La Voglia occupies one of Nice's most enviable positions: at the junction of rue Saint-François de Paule and the approach to Cours Saleya, just steps from the sea and a short walk from the Old Town's principal artery. The terrace looks out over one of the Riviera's great public squares. The cooking is Italian — 100 per cent Italian, as the restaurant's own language insists — and the ambition is appropriate to the setting: generous, reliable, cheerful, and entirely without pretension.
This is a family restaurant in the truest sense. The menu runs to fresh pasta, pizza, focaccia, gnocchi with aubergine, spaghetti with seafood, calamari done in the Ligurian style, and a tiramisù that earns its place at the end of the meal.
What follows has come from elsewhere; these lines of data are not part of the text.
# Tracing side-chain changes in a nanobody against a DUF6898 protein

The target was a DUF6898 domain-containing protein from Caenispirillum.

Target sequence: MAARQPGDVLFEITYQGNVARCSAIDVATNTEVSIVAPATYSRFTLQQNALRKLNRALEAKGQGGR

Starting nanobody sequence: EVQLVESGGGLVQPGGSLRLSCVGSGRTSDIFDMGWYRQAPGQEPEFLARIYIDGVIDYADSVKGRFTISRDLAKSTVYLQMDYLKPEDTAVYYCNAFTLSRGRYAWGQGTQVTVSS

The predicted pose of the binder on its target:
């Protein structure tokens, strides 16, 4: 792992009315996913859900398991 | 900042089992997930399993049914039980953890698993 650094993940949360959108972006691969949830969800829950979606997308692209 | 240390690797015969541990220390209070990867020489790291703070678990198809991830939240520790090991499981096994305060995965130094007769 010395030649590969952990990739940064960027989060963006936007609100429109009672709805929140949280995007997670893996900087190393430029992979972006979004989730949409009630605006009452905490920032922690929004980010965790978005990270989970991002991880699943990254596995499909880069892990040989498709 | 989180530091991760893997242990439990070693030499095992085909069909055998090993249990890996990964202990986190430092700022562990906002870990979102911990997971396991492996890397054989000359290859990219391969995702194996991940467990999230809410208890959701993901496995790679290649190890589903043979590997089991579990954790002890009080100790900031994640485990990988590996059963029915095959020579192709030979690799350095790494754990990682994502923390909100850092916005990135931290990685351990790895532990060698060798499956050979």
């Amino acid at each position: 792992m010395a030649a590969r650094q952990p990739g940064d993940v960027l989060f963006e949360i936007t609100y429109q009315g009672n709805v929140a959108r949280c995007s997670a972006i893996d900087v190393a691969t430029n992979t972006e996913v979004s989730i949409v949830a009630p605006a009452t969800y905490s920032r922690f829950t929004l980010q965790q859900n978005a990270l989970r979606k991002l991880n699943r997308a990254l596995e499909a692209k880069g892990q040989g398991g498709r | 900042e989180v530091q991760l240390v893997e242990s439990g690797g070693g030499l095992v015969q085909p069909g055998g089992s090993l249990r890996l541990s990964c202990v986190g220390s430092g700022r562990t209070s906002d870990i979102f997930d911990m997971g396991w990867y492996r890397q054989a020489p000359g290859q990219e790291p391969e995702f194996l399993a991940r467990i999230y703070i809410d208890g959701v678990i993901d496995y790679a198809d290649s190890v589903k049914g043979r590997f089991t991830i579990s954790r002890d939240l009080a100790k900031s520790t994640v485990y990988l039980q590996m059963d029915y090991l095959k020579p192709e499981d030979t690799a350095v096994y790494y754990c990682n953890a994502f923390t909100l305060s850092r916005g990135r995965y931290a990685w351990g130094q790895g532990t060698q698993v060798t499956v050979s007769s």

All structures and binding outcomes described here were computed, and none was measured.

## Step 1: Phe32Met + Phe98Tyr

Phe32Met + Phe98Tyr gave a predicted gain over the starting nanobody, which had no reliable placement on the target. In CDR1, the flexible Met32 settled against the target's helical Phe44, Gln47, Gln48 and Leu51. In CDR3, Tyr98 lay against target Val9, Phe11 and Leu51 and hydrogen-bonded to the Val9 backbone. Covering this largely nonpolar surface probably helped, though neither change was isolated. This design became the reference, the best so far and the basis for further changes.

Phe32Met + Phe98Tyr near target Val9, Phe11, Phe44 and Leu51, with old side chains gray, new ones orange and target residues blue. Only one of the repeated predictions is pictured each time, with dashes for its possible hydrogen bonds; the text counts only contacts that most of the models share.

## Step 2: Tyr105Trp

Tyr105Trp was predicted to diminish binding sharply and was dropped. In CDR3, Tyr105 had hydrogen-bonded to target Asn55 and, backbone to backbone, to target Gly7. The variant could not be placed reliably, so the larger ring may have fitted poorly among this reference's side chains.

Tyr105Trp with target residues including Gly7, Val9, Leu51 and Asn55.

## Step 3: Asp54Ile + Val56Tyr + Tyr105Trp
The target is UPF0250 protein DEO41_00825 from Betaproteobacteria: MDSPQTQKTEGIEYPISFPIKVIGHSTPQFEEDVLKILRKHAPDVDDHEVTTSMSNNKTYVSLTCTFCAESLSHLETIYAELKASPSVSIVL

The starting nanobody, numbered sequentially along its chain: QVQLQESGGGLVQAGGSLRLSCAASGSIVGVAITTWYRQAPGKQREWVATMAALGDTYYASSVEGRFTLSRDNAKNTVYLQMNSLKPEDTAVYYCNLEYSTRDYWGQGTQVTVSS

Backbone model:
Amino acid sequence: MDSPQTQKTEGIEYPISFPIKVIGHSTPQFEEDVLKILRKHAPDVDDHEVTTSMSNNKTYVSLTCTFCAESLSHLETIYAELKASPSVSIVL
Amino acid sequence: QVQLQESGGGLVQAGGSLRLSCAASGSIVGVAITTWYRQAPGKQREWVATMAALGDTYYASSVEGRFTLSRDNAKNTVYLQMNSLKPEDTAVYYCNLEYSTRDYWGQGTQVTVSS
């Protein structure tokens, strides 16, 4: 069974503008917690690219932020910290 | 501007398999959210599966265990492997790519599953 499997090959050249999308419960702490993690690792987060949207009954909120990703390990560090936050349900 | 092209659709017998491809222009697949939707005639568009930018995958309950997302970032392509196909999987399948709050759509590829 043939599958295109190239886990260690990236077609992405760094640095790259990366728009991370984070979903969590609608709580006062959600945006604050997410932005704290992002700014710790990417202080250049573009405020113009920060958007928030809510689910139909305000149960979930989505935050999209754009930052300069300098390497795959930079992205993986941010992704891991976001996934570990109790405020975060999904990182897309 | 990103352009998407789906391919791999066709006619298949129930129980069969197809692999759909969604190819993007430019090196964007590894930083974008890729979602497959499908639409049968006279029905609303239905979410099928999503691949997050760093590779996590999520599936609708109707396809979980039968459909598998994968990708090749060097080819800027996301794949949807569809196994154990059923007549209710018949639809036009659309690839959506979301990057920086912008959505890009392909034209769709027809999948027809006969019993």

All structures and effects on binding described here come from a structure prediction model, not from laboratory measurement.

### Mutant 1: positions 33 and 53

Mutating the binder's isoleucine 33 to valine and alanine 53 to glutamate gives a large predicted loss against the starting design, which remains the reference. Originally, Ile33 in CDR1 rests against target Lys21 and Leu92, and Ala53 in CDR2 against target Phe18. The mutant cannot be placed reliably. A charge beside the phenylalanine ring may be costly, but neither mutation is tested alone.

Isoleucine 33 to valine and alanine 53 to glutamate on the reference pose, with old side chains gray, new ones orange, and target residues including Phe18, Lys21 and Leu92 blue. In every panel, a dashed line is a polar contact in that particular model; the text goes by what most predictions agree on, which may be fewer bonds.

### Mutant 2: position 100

Portions are described by regulars as very generous, which is an accurate summary of both the quantities and the spirit in which they are delivered. The kitchen is not attempting to redefine Italian cuisine or to introduce the Riviera to novel techniques — it is attempting to produce honest Italian food in a lovely setting at a price that feels generous rather than calculating.
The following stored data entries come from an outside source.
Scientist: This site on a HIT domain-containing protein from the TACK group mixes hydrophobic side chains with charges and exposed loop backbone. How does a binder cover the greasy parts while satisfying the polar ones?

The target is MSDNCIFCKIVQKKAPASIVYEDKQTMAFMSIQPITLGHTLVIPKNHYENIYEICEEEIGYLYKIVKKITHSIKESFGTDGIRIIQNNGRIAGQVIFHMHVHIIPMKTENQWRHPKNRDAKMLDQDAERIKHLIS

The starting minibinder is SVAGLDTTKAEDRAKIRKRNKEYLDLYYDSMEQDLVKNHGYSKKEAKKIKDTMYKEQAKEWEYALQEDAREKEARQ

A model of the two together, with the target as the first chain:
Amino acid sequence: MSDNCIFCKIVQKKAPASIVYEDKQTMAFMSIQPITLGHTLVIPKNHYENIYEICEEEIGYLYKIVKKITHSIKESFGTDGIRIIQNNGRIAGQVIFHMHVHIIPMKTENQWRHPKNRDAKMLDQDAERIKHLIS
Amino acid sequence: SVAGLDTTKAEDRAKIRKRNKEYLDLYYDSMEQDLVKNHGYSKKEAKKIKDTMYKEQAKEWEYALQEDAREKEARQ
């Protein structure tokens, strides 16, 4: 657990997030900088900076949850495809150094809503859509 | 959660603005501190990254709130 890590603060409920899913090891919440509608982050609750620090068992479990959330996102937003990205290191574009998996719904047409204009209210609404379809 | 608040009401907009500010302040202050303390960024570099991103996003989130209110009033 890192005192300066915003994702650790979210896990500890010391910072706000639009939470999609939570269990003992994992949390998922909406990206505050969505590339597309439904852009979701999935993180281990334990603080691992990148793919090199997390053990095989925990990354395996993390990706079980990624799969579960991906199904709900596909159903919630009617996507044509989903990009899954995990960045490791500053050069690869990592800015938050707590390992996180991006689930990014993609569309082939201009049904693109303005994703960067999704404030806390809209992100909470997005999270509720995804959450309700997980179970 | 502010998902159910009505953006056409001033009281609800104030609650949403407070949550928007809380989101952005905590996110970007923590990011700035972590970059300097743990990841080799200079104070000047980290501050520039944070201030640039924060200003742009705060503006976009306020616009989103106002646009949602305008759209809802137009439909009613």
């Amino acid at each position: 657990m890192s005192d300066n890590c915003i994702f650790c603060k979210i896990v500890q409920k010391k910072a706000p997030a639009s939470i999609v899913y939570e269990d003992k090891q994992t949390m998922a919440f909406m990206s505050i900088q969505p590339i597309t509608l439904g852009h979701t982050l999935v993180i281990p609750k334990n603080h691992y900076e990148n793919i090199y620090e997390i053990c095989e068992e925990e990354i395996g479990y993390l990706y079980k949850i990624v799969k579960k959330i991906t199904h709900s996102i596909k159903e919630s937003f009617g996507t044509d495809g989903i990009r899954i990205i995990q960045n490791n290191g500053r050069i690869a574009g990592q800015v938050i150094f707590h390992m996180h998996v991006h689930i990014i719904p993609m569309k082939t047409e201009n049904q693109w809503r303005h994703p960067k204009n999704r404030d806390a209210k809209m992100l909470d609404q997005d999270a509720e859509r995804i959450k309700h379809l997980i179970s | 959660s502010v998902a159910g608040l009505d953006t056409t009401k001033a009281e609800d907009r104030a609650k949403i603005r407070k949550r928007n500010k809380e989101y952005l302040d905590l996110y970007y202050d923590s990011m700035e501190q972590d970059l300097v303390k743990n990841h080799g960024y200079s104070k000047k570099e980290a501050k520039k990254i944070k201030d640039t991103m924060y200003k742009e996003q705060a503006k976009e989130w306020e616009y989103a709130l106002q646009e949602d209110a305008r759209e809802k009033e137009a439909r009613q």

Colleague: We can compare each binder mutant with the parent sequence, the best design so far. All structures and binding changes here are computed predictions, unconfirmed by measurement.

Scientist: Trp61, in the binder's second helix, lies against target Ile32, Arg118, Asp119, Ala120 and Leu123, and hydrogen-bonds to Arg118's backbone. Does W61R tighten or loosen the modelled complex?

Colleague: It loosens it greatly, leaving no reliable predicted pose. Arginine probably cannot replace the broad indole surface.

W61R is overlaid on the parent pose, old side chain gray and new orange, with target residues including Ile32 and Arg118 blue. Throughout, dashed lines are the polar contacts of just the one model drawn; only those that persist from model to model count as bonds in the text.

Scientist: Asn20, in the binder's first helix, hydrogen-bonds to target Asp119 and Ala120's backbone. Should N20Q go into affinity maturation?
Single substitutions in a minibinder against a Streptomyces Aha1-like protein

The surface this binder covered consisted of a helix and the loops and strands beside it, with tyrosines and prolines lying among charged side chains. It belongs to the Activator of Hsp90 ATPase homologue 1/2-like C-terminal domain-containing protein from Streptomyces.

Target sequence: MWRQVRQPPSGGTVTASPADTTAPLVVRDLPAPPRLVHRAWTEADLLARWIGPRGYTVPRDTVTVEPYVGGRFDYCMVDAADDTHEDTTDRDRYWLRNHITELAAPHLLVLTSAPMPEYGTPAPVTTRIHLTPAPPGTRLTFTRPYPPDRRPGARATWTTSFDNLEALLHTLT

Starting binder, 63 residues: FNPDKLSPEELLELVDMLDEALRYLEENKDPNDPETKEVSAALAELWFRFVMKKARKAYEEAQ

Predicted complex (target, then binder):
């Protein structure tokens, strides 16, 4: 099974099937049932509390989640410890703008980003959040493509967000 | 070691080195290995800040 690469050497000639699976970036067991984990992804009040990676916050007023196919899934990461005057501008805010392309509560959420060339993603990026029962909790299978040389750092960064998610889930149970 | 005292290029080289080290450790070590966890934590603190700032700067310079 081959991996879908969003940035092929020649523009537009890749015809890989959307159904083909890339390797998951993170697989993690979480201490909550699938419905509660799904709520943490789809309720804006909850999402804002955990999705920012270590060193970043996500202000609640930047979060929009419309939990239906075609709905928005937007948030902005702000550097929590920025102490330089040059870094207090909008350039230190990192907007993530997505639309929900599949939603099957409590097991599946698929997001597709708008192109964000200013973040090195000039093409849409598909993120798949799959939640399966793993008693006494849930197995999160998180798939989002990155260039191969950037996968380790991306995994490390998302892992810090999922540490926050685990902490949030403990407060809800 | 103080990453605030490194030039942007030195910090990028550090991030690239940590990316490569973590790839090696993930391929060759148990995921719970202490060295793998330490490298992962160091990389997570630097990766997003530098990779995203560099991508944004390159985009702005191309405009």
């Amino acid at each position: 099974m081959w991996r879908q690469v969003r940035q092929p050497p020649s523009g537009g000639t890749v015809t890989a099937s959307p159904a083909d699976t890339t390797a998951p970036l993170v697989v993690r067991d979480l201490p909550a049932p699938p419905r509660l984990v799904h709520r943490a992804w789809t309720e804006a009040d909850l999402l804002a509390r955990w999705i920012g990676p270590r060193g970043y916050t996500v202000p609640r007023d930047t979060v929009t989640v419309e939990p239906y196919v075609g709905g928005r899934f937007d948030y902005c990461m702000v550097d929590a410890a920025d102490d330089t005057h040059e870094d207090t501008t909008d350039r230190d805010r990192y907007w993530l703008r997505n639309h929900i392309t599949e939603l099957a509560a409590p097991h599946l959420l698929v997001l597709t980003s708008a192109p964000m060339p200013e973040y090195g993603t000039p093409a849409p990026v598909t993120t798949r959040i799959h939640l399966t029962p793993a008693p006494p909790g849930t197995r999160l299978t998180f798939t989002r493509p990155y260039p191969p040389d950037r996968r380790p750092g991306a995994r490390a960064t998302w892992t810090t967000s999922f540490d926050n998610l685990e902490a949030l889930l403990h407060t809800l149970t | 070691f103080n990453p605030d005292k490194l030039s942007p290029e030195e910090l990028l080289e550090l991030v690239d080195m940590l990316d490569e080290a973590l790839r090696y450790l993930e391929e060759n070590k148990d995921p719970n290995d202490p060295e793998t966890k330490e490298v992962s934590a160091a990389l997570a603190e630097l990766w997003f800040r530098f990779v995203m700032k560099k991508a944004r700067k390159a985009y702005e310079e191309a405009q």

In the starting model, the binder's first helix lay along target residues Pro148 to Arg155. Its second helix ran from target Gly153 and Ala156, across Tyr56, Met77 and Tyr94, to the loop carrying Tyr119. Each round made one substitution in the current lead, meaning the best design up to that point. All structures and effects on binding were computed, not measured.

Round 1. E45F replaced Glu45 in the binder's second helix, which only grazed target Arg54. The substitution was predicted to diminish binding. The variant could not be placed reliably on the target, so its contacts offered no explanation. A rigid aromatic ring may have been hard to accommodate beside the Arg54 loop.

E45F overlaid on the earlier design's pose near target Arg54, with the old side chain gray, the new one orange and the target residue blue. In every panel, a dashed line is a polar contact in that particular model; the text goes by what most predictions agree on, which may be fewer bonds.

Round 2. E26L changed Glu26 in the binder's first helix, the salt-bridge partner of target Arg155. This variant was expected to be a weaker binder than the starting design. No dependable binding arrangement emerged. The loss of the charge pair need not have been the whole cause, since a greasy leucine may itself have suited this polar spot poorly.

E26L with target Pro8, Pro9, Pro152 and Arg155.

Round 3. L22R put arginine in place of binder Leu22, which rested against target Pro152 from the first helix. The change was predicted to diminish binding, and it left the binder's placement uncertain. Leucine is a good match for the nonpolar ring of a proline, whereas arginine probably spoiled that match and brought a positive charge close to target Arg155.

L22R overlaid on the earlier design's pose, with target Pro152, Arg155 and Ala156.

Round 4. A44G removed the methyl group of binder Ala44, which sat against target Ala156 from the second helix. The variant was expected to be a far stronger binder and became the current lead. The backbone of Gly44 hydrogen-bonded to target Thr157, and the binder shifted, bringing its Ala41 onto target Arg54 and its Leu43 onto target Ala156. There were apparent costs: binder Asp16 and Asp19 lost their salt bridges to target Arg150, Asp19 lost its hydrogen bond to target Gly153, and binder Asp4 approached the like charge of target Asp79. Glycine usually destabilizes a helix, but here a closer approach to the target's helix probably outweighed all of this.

La Voglia does not take reservations. This policy creates the queue that functions, in Nice's dining ecosystem, as a reliable signal: a restaurant that is full every evening by eight, that turns over tables with cheerful efficiency, and that has no need of the reservation system's artificial demand management is a restaurant that has earned its clientele through consistency rather than marketing. Arrive early — before seven if you want the terrace — or accept that you will wait and that the wait will be worth it.
The wine list is affordable and appropriately Italian, running to uncomplicated house options by the carafe and a short selection of bottles from the peninsula and Provence. The bill arrives at a level that makes generosity easy: roughly €30–40 per head with a glass or two of wine.